La droite tient la clef de ces nominations. Aucune solution ne peut être avalisée sans le soutien de cette famille politique, car aucune majorité n’est possible sans les votes de son groupe au Parlement européen.

La crise entre Merkel et le PPE n’avait pas été anticipée, il y a eu un manque de communication, a indiqué à l’AFP une source française qui a prédit une nuit blanche. Les dirigeants du PPE ont toutefois laissé Donald Tusk tenter de sauver le sommet avec la recherche d’un consensus sur la base du premier accord entre le PPE et les sociaux-démocrates. La plupart des dirigeants « peuvent vivre » avec l’accord Timmermans-Weber et les discussions portent sur les autres postes, a indiqué à l’AFP un négociateur aux premières heures de la journée de lundi. 

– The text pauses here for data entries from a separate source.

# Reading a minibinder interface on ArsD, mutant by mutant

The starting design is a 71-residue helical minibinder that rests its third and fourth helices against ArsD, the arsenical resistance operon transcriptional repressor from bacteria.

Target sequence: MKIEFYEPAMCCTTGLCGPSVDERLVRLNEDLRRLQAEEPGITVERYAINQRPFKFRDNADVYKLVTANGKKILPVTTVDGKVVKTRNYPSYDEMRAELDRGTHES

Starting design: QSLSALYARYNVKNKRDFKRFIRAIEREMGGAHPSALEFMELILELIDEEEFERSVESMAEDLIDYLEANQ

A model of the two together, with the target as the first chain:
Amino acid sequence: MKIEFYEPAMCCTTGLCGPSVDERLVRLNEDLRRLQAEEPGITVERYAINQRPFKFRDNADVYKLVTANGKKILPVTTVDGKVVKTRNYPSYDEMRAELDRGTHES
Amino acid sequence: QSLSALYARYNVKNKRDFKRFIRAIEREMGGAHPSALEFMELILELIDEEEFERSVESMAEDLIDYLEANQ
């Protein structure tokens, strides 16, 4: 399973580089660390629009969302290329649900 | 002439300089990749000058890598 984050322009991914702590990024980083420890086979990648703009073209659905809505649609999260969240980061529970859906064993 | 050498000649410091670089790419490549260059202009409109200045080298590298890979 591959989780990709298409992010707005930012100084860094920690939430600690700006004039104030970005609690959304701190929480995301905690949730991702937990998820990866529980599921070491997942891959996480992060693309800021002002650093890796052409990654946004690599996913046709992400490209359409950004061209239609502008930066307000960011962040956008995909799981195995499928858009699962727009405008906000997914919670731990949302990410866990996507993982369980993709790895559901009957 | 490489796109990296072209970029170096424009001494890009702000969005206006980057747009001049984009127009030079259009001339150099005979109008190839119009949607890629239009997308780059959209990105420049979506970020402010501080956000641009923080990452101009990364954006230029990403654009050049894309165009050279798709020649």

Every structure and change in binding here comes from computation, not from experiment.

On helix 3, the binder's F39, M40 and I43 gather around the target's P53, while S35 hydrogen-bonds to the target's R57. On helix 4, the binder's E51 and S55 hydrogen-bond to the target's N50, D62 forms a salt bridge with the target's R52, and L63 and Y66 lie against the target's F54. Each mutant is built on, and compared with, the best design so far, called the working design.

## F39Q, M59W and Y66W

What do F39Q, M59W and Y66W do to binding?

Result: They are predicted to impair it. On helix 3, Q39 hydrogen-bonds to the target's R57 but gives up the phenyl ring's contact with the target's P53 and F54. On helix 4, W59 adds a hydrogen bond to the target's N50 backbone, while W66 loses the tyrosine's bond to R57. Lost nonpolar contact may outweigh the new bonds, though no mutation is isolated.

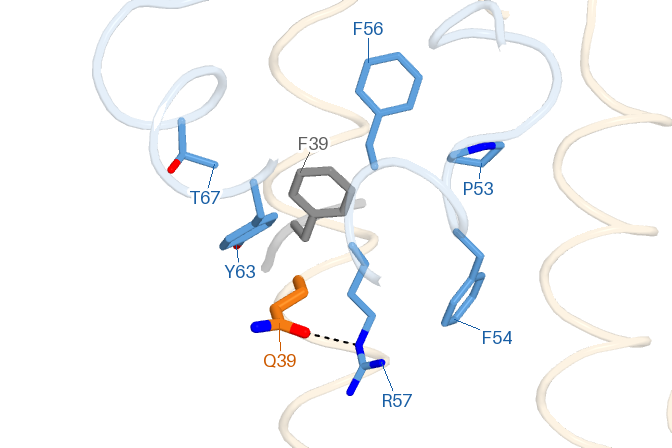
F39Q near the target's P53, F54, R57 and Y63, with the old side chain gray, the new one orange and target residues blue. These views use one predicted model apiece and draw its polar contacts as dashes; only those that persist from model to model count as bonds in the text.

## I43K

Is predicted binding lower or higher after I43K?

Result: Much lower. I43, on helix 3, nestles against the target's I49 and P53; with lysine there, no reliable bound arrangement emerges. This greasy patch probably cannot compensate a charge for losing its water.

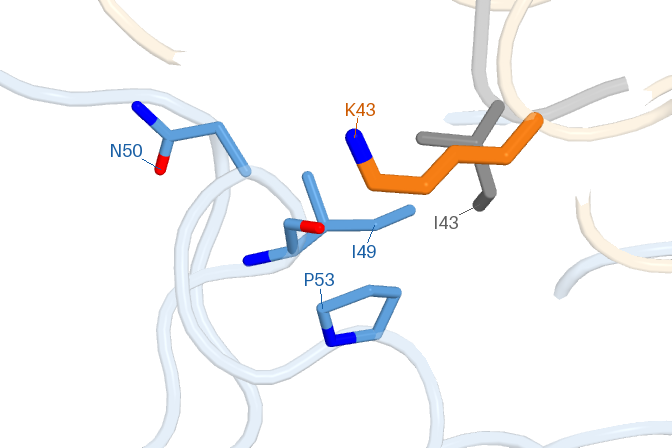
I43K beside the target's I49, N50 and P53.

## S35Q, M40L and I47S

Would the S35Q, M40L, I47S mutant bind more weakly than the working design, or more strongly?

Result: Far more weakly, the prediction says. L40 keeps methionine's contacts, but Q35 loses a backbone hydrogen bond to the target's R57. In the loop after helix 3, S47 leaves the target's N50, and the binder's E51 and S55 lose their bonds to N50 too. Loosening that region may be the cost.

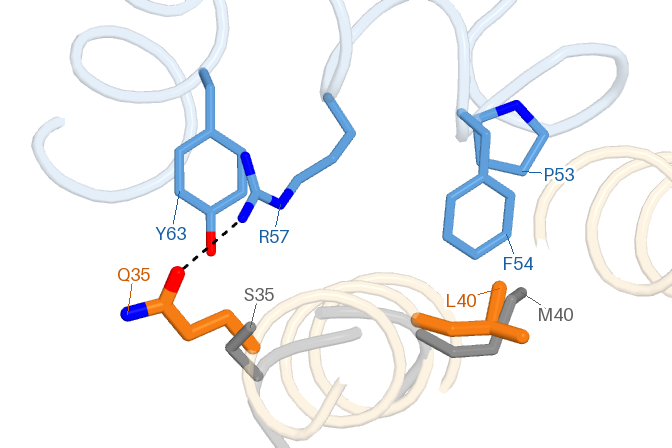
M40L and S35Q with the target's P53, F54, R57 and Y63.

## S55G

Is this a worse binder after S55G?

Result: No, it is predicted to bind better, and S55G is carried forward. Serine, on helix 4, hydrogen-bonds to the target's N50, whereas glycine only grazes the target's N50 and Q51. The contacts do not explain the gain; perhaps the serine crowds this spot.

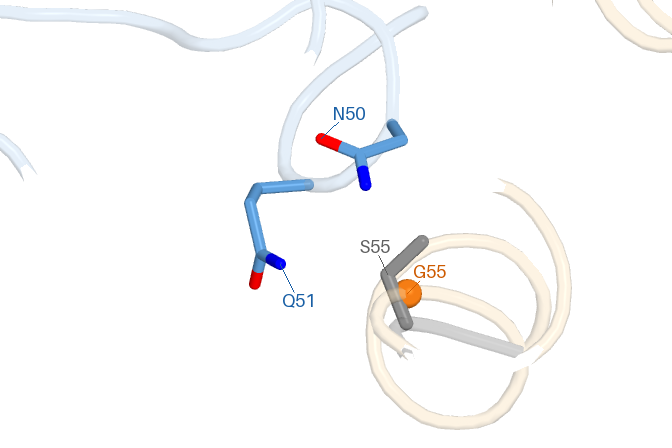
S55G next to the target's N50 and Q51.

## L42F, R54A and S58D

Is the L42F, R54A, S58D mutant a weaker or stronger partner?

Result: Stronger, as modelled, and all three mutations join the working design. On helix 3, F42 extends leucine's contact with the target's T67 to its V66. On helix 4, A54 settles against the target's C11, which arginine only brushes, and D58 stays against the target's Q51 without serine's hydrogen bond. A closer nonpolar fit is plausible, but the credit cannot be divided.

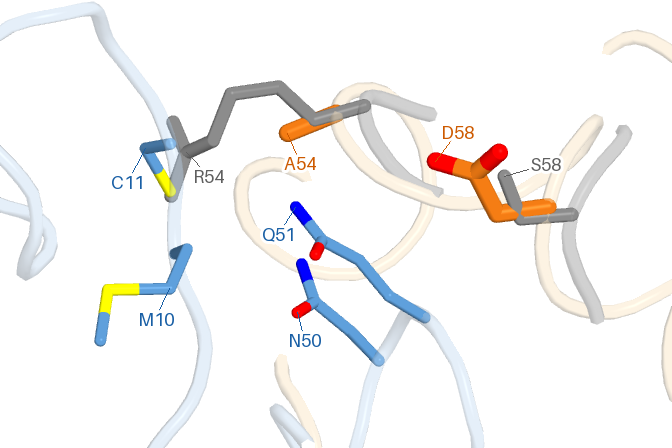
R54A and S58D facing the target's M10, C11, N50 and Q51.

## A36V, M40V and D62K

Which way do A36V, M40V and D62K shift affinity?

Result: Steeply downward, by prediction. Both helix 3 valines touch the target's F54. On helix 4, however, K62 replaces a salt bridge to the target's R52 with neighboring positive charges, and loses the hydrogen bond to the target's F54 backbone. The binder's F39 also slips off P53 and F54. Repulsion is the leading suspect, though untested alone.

« C’est compliqué pour la présidence du Conseil », a-t-il ajouté. Selon une source européenne, les noms évoqués pour ce poste sont ceux de deux Libéraux, la Danoise Margrethe Vestager et le Belge Charles Michel. Dans ce cas, la France pourrait demander la présidence de la BCE, selon cette même source.

Une nouvelle réunion envisagée

Un nouveau sommet sera peut être nécessaire pour boucler un accord et la date du 15 juillet, pendant la deuxième session du Parlement européen. Le président français Emmanuel Macron et Mme Merkel veulent trouver un accord cette nuit « quitte à prendre du temps, il est même envisagé de déborder jusqu’à lundi matin s’il le faut », a toutefois nuancé la source européenne.

L’Assemblée doit impérativement élire son nouveau président lors de sa session inaugurale mercredi 3 juillet. « Le choix du président du Parlement est totalement indépendant (...) Nous élirons notre président le 3 juillet quel que soit le résultat » du sommet, a affirmé dimanche le président sortant, l’Italien Antonio Tajani, membre du PPE.

La désignation du président de la Commission européenne peut en revanche être retardée. L’actuel chef de l’exécutif bruxellois, le Luxembourgeois Jean-Claude Juncker, est en fonction jusqu’au 31 octobre. La personnalité désignée devra obtenir l’aval de 21 des 28 membres du Conseil et une majorité d’au moins 376 voix au Parlement. Quatre pays d’Europe de l’Est membres du groupe de Visegrad (Hongrie, Pologne, République tchèque et Slovaquie), sont ouvertement hostiles à M. Timmermans, qui a lancé des procédures pour violation de l’Etat de droit contre Budapest et Varsovie.